The once buoyant Indian IT industry appears to be continuing to slide.This week the IT industry association Nasscom has forecast that in 2013 there will be 50,000 fewer jobs available.
Nasscom insists that the lower number is not because of a slow down, but it claimed it was mostly because of economic uncertainties. It claimed that the huge outsourcing deals that Indian companies were picking up are a thing of the past.
Deal sizes are much smaller. It also suggested that the depressed US and European markets are no longer making Indian companies the sort of money they are used to.
“It is the non-English speaking markets that will drive the additional growth this year. We are expecting the Asean, Africa and Latin America to be big market drivers,” the report said.
Nasscom President Som Mittal was quoted as saying that jobs will come this year but the numbers will come down. Another strange thing is that Indian companies are no longer looking for the single skill workers but those who can use technology platforms.

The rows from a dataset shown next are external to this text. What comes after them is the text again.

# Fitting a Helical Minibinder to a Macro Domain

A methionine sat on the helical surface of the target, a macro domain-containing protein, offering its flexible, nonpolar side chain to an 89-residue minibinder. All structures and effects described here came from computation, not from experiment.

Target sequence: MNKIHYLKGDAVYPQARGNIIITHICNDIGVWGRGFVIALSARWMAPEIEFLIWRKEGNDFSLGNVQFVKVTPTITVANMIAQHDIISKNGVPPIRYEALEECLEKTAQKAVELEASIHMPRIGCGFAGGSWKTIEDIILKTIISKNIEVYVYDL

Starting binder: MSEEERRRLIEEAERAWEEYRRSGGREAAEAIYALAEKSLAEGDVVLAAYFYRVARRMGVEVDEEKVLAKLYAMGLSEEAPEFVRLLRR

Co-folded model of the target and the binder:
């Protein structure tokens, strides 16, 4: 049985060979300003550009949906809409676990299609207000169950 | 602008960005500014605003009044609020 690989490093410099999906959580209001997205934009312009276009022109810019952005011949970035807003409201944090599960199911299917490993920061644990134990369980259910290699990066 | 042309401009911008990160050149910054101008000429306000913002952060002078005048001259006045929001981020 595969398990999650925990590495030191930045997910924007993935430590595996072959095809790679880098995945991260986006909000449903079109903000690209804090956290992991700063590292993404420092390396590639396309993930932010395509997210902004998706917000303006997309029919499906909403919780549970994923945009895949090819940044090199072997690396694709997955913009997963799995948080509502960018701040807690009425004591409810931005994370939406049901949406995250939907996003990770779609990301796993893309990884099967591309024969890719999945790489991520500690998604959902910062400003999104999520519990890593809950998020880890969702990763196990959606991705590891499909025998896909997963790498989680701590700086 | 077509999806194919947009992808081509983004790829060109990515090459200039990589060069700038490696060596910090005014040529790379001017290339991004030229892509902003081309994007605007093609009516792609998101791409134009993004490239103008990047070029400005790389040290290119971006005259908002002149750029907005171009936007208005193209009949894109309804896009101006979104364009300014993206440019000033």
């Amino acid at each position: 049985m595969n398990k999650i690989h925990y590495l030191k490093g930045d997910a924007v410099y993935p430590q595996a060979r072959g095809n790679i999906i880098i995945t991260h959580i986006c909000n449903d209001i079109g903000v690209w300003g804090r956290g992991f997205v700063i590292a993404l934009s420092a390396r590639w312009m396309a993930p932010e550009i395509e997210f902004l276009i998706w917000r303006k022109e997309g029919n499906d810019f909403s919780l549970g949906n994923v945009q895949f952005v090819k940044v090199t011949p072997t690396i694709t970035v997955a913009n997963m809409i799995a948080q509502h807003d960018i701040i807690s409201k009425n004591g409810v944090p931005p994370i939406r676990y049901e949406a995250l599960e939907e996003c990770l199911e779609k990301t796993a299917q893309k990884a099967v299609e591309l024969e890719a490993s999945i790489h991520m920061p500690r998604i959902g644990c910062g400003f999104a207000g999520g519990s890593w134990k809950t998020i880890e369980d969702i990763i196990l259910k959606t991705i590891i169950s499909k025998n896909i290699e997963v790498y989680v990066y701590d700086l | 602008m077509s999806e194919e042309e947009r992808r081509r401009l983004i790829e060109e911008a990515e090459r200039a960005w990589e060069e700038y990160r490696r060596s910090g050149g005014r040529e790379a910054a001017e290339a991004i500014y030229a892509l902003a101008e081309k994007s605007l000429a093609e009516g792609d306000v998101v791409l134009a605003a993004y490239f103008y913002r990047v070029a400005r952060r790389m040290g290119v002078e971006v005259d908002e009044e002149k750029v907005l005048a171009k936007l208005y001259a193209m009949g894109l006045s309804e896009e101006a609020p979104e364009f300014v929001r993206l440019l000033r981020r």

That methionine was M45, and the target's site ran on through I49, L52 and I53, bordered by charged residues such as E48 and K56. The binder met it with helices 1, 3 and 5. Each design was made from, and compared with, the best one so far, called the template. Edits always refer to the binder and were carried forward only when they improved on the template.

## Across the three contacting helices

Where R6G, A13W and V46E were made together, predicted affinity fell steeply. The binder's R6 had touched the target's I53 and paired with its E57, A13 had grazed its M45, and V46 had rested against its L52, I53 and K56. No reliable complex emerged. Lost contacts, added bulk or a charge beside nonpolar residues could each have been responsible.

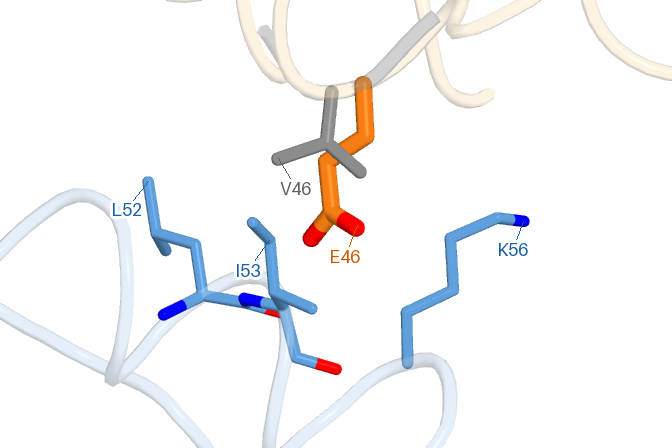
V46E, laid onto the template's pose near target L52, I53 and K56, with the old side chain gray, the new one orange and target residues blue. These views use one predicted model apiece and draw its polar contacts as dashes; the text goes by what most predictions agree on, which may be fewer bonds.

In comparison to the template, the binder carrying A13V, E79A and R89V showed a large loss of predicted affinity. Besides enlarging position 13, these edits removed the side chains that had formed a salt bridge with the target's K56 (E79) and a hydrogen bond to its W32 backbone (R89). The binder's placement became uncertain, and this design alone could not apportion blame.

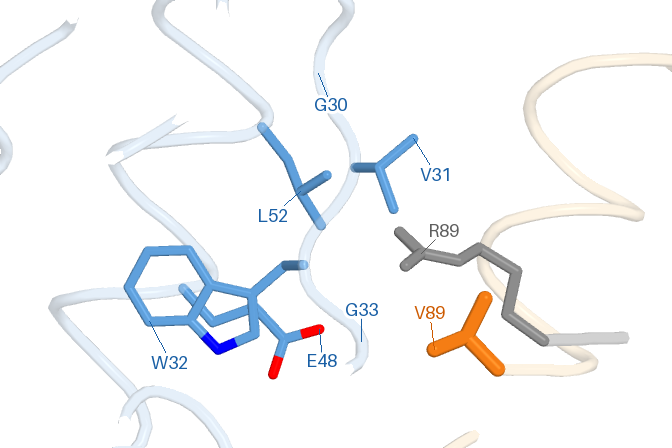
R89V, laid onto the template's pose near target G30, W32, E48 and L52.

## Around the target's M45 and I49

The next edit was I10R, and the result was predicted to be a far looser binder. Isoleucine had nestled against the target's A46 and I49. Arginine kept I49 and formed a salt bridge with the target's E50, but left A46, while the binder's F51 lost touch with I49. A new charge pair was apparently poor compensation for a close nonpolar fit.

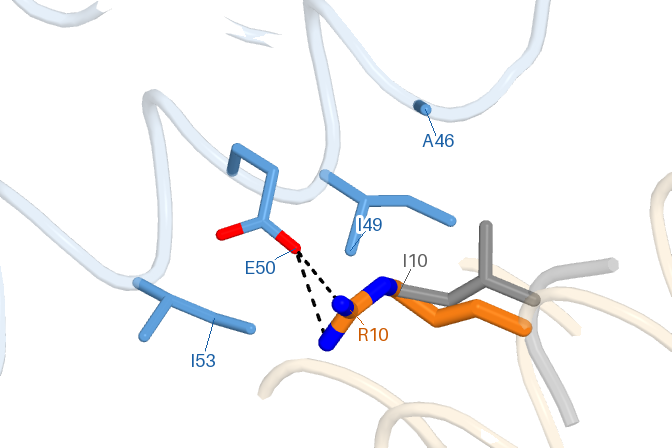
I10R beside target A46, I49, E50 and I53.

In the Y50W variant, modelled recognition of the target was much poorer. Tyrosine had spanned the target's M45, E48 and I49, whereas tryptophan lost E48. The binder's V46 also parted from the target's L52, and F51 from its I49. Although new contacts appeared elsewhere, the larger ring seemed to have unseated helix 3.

But for those who have worked in the outsourcing industry, this is a sign that things are not well in India. Saying you are moving to developing countries is all very well, but outsourcing projects depends on projects being there in the first place. It is rare for a company to approach an outsourcer and say we want something done, we don’t know what it is and we have no idea how much it would really cost. Instead, the Indian outsourcing market has been built on the back of companies not wanting to run existing operations.
For the Indian outsourcers to go into developing nations they will have to re-orientate themselves to selling packages of products to people who have no history of using them. Not impossible, but difficult. It would probably be better for the Indian outsourcers to try and ride out any recession in the US or Europe rather than restructure.
According to the India Times Nasscom has been asking the government to “reduce business friction” which is short hand for tax breaks and other sweeteners. These could make it possible to function in the short term until things pick up. Such a cunning plan would have a side effect that would show foreign companies that India was a “hub of research and development and innovation”.
One of the difficulties Indian outsourcers have had is convincing big business that they are anything more than call centres. Attempts to build better companies in the region have been stymied by poor infrastructure. However all this means that the once lucrative outsourcing industry in India is on hold, along with the rest of the IT industry.